Are we far from testing general relativity with the transiting extrasolar planet HD 209458b `Osiris'?

TL;DR

This paper assesses the feasibility of detecting general relativistic effects in the orbital period of exoplanet HD 209458b, concluding current measurement precision is insufficient but could improve with technological advances.

Contribution

It evaluates the potential to measure relativistic effects in exoplanet orbits, highlighting current limitations and future prospects for detection.

Findings

Relativistic gravitoelectric effect magnitude is ~0.1 s.

Current measurement accuracy is ~0.01 s, insufficient for detection.

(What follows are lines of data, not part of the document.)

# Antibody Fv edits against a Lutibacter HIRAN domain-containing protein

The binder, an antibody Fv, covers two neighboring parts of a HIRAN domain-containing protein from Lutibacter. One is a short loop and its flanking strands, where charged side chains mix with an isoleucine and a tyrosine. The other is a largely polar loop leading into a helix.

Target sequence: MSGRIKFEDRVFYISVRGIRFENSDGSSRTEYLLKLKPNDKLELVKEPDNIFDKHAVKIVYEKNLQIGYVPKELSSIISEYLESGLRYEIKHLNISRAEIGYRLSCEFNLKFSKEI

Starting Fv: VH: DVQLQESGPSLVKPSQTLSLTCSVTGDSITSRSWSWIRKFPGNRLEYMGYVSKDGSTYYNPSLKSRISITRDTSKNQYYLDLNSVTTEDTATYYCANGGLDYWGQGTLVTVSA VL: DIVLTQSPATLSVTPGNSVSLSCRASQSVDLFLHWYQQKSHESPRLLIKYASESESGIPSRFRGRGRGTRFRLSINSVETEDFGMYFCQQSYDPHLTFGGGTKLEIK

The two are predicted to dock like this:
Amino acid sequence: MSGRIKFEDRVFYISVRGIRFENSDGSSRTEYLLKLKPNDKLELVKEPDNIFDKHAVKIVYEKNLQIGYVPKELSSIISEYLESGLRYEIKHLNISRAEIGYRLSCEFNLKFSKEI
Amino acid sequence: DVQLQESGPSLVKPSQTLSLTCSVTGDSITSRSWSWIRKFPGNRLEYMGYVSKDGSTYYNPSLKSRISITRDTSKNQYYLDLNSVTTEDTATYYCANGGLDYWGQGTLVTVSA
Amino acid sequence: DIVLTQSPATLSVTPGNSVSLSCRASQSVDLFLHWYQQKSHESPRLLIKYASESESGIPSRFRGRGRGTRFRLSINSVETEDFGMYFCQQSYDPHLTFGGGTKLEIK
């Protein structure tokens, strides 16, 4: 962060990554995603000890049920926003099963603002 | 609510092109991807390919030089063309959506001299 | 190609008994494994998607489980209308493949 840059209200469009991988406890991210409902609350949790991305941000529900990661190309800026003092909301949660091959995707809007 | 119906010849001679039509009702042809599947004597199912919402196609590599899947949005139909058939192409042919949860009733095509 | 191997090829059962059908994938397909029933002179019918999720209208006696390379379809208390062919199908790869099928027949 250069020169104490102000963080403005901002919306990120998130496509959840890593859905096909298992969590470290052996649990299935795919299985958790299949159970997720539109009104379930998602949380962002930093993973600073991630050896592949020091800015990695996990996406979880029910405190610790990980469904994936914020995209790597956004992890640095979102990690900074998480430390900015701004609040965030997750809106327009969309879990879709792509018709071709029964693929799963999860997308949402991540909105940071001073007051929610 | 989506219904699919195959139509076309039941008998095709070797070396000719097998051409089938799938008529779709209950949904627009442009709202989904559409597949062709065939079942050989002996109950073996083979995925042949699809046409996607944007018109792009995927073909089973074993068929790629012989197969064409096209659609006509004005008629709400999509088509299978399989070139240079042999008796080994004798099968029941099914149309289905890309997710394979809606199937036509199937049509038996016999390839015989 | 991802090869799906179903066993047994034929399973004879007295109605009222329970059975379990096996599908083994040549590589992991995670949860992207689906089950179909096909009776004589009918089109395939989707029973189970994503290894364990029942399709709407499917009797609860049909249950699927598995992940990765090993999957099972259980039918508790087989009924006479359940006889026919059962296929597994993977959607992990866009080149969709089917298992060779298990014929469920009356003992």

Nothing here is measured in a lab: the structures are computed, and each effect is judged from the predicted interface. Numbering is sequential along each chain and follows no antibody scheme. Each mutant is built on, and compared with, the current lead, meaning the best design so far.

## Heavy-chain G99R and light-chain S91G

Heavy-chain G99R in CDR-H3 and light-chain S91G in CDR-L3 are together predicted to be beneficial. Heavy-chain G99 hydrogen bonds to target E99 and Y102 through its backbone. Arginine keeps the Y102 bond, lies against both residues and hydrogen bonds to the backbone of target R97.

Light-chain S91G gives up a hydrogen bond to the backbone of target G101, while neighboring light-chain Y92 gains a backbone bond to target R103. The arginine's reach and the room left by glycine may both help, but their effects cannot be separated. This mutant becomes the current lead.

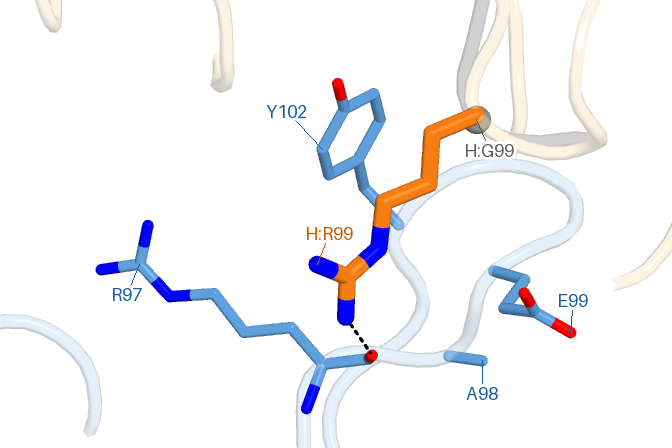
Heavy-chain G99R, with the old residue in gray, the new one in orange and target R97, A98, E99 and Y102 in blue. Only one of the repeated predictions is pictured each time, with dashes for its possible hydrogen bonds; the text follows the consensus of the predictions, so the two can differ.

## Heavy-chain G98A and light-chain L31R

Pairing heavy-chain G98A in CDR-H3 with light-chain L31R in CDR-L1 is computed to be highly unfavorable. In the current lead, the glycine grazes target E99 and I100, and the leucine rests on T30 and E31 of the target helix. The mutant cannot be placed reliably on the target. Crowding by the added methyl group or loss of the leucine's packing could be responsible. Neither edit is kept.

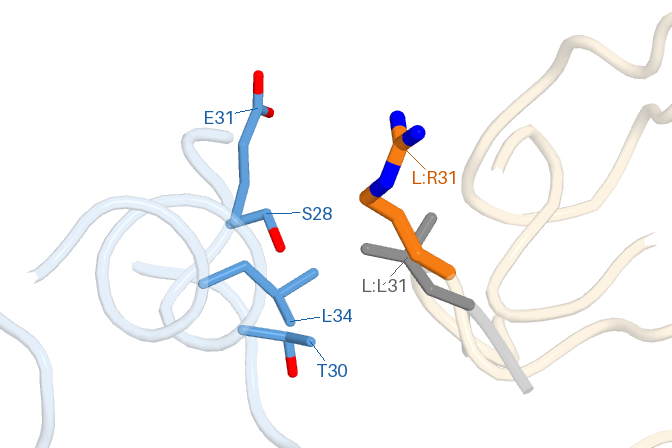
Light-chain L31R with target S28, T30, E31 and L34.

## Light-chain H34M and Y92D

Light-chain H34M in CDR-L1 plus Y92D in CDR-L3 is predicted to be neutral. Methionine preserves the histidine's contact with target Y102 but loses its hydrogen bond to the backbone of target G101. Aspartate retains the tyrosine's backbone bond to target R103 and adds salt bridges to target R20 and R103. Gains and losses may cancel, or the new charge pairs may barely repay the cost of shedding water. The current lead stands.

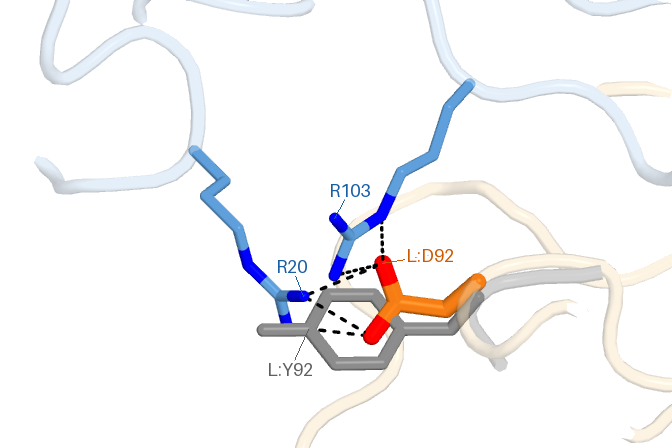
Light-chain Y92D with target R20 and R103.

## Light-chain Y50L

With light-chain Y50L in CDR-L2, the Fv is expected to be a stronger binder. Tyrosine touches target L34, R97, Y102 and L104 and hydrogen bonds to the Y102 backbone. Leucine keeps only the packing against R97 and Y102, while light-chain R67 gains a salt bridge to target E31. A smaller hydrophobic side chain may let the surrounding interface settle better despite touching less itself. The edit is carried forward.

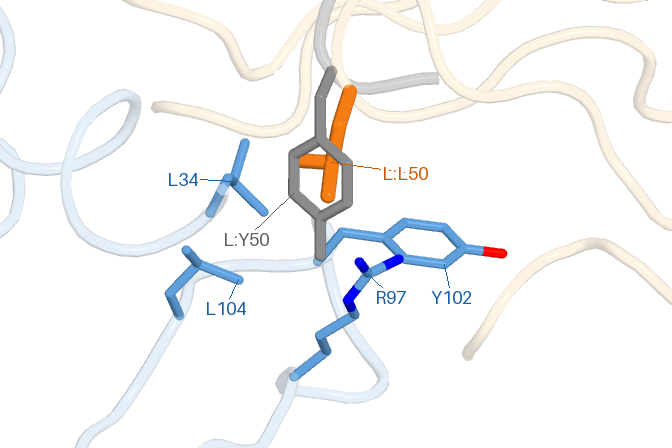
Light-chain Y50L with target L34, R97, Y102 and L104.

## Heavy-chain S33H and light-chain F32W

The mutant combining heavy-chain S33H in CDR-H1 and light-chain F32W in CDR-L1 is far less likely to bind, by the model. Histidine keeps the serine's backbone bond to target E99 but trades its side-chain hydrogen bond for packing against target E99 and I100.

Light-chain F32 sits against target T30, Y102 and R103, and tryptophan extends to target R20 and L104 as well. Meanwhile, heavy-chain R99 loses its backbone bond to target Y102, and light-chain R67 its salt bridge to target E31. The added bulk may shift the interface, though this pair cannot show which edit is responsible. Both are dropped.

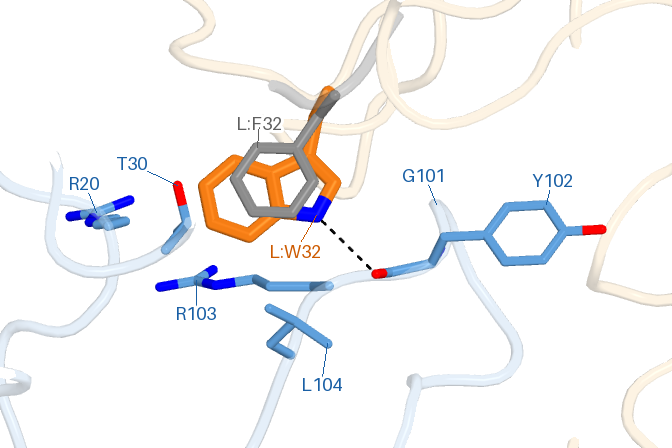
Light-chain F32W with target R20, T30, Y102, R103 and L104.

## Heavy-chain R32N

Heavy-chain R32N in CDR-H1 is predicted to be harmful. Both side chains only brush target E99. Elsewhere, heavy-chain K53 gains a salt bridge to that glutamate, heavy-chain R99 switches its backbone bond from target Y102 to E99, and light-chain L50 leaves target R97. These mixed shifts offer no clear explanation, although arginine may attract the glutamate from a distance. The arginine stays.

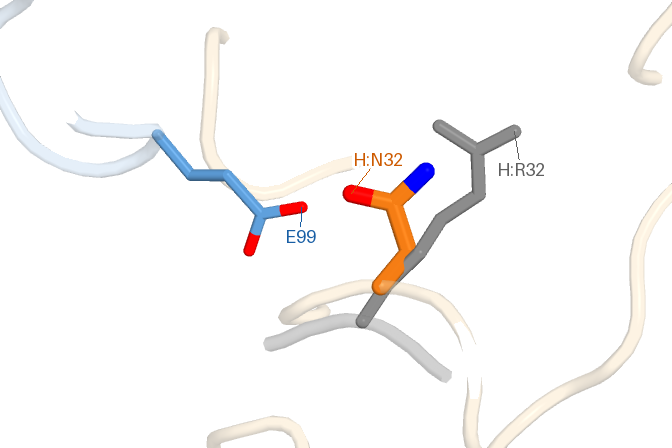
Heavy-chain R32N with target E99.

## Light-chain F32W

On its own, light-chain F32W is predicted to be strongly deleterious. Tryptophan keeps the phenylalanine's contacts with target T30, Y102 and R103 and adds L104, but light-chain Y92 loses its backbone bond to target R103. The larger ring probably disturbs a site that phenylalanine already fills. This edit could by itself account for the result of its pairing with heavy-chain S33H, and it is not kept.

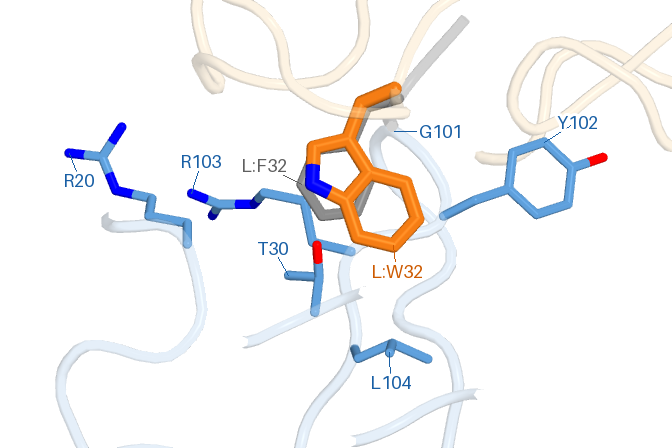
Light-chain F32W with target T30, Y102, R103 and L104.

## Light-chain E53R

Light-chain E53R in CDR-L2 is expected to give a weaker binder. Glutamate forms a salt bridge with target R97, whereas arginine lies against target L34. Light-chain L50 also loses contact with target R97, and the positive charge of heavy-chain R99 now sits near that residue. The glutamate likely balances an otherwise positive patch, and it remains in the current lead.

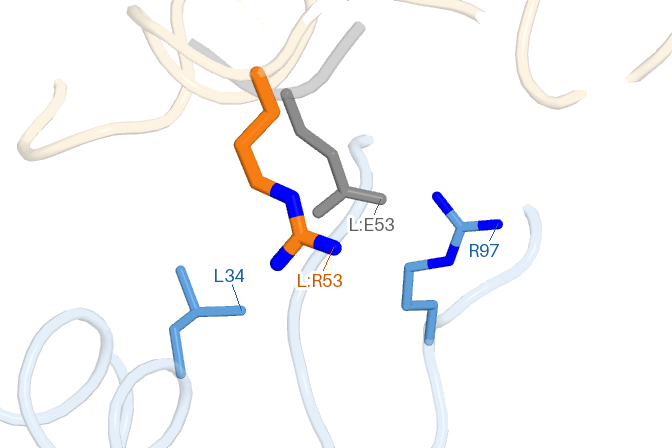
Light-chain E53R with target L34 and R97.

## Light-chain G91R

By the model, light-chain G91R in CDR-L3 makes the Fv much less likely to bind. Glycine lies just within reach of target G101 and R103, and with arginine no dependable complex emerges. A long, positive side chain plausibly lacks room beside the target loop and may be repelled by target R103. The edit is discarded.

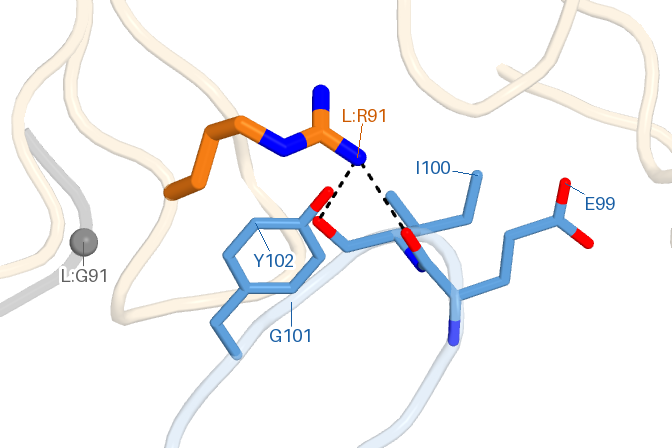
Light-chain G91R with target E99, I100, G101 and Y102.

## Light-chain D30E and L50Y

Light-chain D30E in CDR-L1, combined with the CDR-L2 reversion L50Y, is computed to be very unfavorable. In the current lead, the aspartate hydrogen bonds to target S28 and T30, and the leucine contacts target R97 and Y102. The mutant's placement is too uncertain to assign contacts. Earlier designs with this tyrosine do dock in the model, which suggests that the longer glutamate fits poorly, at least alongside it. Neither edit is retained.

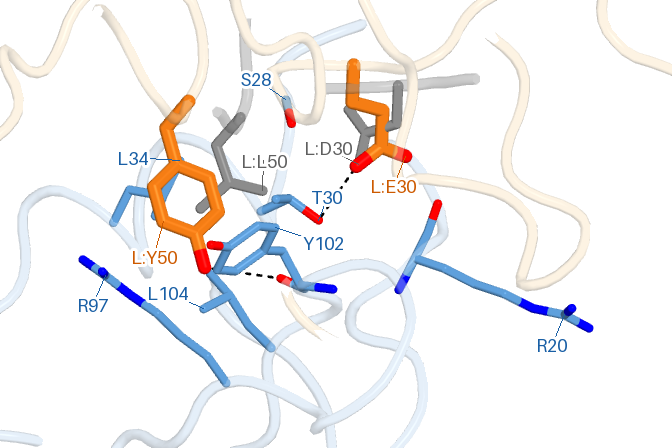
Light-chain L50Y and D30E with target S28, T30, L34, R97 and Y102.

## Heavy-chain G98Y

Radial velocity measurement sensitivity limits the analysis.

Abstract

In this paper we investigate the possibility of measuring the general relativistic gravitoelectric contribution P^(GE) to the orbital period P of the transiting exoplanet HD 209458b 'Osiris'. It turns out that the predicted magnitude of such an effect is \sim 0.1 s, while the most recent determinations of the orbital period of HD 209458b with the photometric transit method are accurate to \sim 0.01 s. The present analysis shows that the major limiting factor is the \sim 1 m s^-1 sensitivity in the measurement of the projected semiamplitude of the star's radial velocity K. Indeed, it affects the determination of the mass m of the planet which, in turn, induces a systematic error in the Keplerian period P^(0) of \sim 8 s. It is of crucial importance because P^(0) should be subtracted from the measured period in order to extract the relativistic correction. The present-day uncertainty in $m$ does not yet make necessary the inclusion of relativistic corrections in the data-reduction process of the determination of the system's parameters. The present situation could change only if improvements of one-two orders of magnitude in the ground-based Doppler spectroscopy technique occurred.